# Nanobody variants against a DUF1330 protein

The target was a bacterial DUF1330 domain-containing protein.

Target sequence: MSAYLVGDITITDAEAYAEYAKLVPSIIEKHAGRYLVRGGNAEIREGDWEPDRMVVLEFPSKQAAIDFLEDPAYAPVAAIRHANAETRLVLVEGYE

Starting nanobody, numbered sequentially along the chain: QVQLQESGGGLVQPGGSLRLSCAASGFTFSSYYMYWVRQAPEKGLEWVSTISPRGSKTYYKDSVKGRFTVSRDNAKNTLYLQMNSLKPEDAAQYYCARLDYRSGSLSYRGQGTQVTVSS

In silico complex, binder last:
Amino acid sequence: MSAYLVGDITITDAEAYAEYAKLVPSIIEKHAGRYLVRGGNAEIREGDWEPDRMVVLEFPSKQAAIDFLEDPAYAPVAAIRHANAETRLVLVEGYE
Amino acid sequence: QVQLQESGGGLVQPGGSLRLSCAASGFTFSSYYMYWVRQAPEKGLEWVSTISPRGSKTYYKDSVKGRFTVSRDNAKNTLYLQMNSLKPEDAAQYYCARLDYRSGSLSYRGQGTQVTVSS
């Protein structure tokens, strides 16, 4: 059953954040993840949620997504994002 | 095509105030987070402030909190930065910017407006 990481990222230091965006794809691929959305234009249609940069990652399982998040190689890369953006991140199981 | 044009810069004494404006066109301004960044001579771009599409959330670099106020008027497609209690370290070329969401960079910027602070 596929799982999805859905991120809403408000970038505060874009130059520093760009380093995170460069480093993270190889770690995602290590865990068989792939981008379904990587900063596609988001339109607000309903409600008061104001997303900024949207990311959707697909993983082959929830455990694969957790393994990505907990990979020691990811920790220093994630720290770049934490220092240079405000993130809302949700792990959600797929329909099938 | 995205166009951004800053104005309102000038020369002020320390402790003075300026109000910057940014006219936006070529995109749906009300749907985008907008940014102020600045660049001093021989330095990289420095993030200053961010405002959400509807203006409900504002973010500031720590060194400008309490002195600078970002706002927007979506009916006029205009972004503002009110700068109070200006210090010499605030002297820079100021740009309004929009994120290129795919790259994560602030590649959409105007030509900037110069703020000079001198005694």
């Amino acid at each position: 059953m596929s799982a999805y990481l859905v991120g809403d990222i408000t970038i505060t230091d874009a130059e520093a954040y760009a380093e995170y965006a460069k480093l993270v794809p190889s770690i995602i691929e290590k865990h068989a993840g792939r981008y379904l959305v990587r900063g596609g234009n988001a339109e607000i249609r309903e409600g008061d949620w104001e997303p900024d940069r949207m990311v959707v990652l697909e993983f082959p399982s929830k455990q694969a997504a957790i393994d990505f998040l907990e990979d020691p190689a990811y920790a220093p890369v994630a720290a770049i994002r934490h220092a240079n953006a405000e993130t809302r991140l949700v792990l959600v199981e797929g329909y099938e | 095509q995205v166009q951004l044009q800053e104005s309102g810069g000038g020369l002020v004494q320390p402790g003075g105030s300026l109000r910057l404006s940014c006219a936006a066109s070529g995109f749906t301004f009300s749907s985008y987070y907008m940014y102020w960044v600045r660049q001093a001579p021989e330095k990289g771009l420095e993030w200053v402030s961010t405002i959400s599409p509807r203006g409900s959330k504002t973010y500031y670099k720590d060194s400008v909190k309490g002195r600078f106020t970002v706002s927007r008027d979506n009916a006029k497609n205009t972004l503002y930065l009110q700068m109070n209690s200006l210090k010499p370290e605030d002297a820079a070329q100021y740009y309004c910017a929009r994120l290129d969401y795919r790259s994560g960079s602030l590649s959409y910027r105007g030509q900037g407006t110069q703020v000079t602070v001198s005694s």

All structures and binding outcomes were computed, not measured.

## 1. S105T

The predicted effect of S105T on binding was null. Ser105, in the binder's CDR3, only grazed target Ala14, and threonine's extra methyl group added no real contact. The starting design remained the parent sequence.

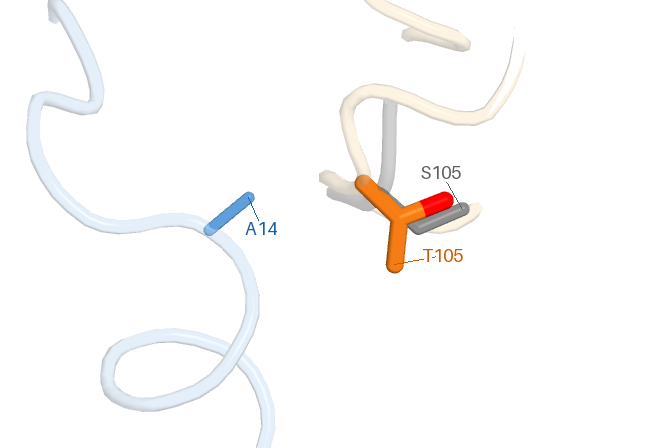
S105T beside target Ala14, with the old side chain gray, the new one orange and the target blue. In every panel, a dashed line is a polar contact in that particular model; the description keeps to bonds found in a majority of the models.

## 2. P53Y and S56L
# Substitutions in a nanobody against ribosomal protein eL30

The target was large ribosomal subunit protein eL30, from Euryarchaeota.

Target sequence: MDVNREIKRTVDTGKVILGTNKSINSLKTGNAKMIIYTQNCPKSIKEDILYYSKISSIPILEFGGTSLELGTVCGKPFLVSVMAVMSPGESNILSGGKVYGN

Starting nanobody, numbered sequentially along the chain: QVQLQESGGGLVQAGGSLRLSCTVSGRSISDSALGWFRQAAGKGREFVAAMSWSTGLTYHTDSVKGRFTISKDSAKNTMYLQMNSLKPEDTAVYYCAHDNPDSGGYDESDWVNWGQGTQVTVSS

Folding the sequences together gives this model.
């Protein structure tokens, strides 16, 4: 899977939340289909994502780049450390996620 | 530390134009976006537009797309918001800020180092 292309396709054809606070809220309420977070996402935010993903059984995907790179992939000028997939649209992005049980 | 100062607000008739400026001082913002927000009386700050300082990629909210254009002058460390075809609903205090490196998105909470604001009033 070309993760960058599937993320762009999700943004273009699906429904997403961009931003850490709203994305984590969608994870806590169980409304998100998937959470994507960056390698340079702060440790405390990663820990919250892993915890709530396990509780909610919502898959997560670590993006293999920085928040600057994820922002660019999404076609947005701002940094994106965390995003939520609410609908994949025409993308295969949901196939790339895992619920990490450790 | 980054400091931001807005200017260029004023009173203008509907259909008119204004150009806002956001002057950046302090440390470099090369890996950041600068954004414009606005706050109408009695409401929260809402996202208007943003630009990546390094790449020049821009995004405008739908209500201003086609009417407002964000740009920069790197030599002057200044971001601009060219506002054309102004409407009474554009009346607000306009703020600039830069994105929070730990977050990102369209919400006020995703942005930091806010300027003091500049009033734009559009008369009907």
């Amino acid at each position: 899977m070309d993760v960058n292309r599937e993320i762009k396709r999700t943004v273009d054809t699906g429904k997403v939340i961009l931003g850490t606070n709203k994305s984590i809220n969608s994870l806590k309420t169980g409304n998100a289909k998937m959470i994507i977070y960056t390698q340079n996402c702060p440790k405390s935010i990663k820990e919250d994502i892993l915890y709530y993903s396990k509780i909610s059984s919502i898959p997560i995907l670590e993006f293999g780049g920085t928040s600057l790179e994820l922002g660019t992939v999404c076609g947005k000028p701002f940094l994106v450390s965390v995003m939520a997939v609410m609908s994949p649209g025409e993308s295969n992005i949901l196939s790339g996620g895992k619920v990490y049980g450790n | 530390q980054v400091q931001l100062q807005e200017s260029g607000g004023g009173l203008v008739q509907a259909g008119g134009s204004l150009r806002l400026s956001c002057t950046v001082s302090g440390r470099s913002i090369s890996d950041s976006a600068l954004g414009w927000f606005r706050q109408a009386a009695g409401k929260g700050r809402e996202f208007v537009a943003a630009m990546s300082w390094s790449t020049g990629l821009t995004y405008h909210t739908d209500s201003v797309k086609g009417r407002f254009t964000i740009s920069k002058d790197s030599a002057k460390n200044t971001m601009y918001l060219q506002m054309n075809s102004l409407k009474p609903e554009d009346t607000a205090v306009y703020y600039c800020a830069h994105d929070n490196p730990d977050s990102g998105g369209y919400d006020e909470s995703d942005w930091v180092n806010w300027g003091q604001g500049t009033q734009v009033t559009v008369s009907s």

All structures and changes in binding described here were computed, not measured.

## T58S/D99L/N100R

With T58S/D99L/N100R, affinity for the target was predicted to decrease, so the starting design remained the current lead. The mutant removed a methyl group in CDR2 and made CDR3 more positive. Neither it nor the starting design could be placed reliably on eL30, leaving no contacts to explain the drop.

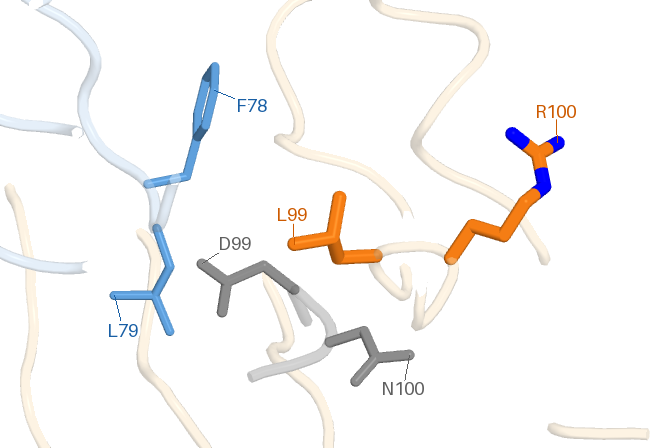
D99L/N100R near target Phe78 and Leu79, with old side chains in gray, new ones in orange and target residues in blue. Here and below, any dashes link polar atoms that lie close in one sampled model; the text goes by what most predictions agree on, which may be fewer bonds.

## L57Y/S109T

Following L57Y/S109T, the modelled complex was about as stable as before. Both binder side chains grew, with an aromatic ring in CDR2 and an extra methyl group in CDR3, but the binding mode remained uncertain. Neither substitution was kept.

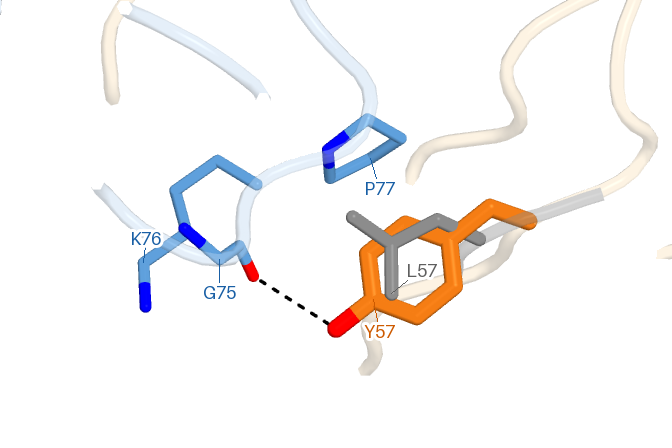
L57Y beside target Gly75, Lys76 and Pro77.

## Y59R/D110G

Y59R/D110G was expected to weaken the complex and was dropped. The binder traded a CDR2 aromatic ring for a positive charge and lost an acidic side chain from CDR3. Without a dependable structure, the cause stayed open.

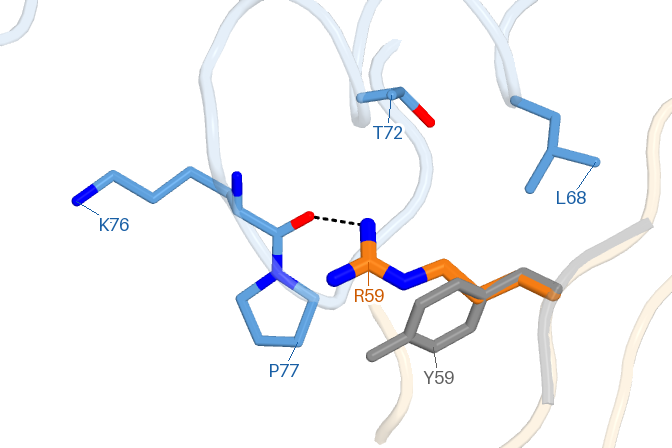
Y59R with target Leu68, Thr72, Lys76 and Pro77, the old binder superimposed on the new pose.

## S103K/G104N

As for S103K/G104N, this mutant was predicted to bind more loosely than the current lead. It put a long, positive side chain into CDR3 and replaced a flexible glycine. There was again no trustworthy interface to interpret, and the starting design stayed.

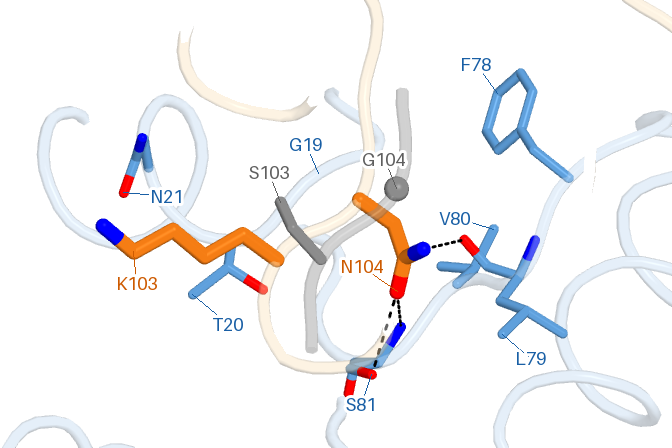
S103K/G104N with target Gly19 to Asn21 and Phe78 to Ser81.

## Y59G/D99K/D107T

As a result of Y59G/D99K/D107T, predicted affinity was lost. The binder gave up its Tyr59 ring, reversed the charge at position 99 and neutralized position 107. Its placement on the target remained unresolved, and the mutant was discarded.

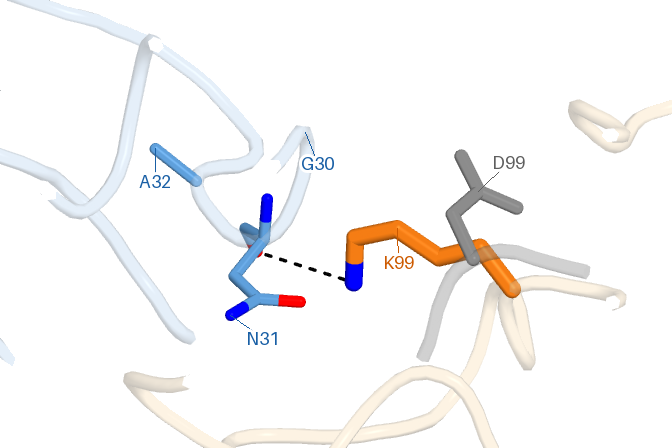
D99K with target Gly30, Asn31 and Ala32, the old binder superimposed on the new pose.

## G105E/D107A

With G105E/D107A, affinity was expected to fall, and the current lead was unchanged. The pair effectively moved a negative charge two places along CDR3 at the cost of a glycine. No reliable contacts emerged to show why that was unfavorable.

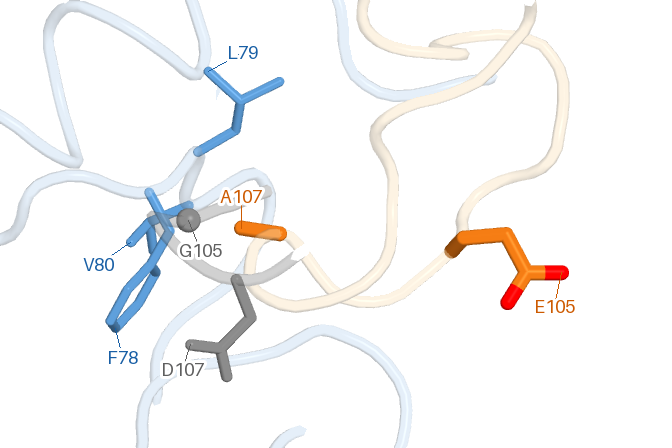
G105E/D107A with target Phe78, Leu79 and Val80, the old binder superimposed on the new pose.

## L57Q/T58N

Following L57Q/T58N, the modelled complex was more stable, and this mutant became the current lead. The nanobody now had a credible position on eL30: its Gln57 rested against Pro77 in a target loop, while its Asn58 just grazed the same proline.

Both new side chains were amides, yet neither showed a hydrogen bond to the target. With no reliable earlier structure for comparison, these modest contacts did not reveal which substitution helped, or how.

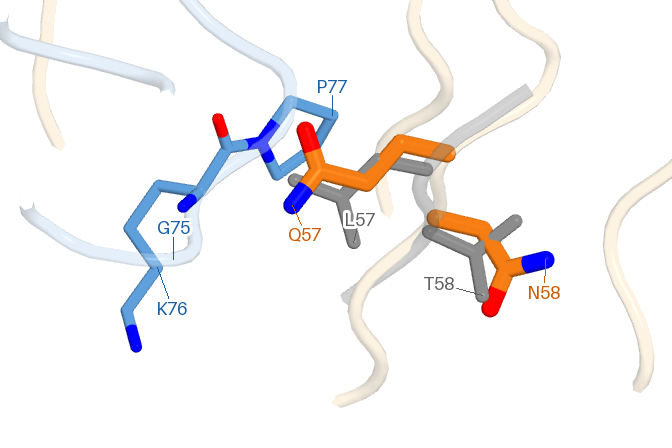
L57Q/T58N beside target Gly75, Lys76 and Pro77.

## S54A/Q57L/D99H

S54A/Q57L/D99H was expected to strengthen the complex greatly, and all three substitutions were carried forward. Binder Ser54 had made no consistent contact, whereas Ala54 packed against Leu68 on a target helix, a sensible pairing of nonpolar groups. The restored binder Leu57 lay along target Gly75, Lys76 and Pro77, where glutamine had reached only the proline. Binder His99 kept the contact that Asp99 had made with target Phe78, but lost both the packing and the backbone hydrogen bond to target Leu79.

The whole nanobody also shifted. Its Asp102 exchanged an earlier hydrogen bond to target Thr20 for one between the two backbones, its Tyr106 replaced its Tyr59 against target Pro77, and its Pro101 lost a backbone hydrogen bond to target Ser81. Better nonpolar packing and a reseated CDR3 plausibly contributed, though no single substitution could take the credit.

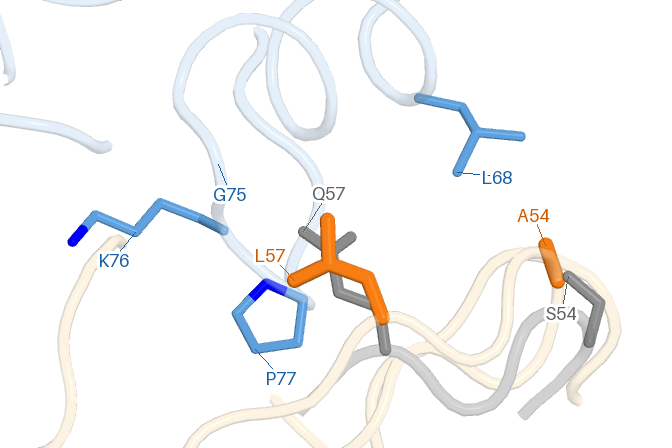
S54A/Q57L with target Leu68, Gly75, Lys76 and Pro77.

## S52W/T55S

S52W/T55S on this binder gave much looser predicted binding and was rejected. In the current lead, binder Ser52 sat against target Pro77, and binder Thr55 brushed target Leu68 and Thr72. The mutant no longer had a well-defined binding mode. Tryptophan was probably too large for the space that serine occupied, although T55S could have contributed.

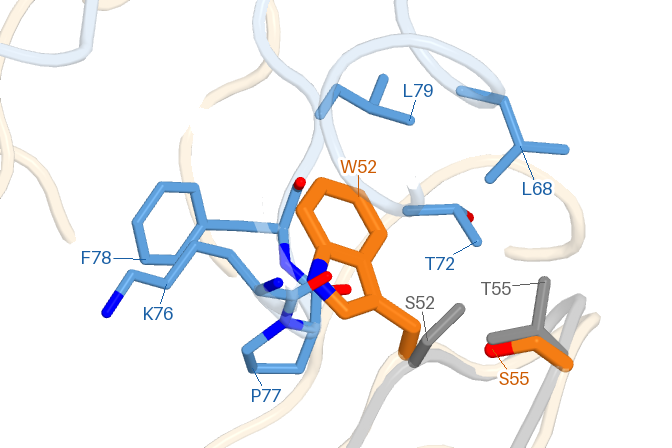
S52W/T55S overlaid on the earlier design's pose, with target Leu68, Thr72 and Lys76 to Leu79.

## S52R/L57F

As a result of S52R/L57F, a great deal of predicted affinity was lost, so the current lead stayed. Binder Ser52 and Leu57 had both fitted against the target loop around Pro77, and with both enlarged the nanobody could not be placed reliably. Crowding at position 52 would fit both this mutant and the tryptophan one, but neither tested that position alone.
***
EXERCISE REQUIREMENTS →
Would you please copy, word for word, everything above from the line containing "# Substitutions in" down to the line containing "Folding the sequences", those two lines included?

REPLY →
# Substitutions in a nanobody against ribosomal protein eL30

The target was large ribosomal subunit protein eL30, from Euryarchaeota.

Target sequence: MDVNREIKRTVDTGKVILGTNKSINSLKTGNAKMIIYTQNCPKSIKEDILYYSKISSIPILEFGGTSLELGTVCGKPFLVSVMAVMSPGESNILSGGKVYGN

Starting nanobody, numbered sequentially along the chain: QVQLQESGGGLVQAGGSLRLSCTVSGRSISDSALGWFRQAAGKGREFVAAMSWSTGLTYHTDSVKGRFTISKDSAKNTMYLQMNSLKPEDTAVYYCAHDNPDSGGYDESDWVNWGQGTQVTVSS

Folding the sequences together gives this model.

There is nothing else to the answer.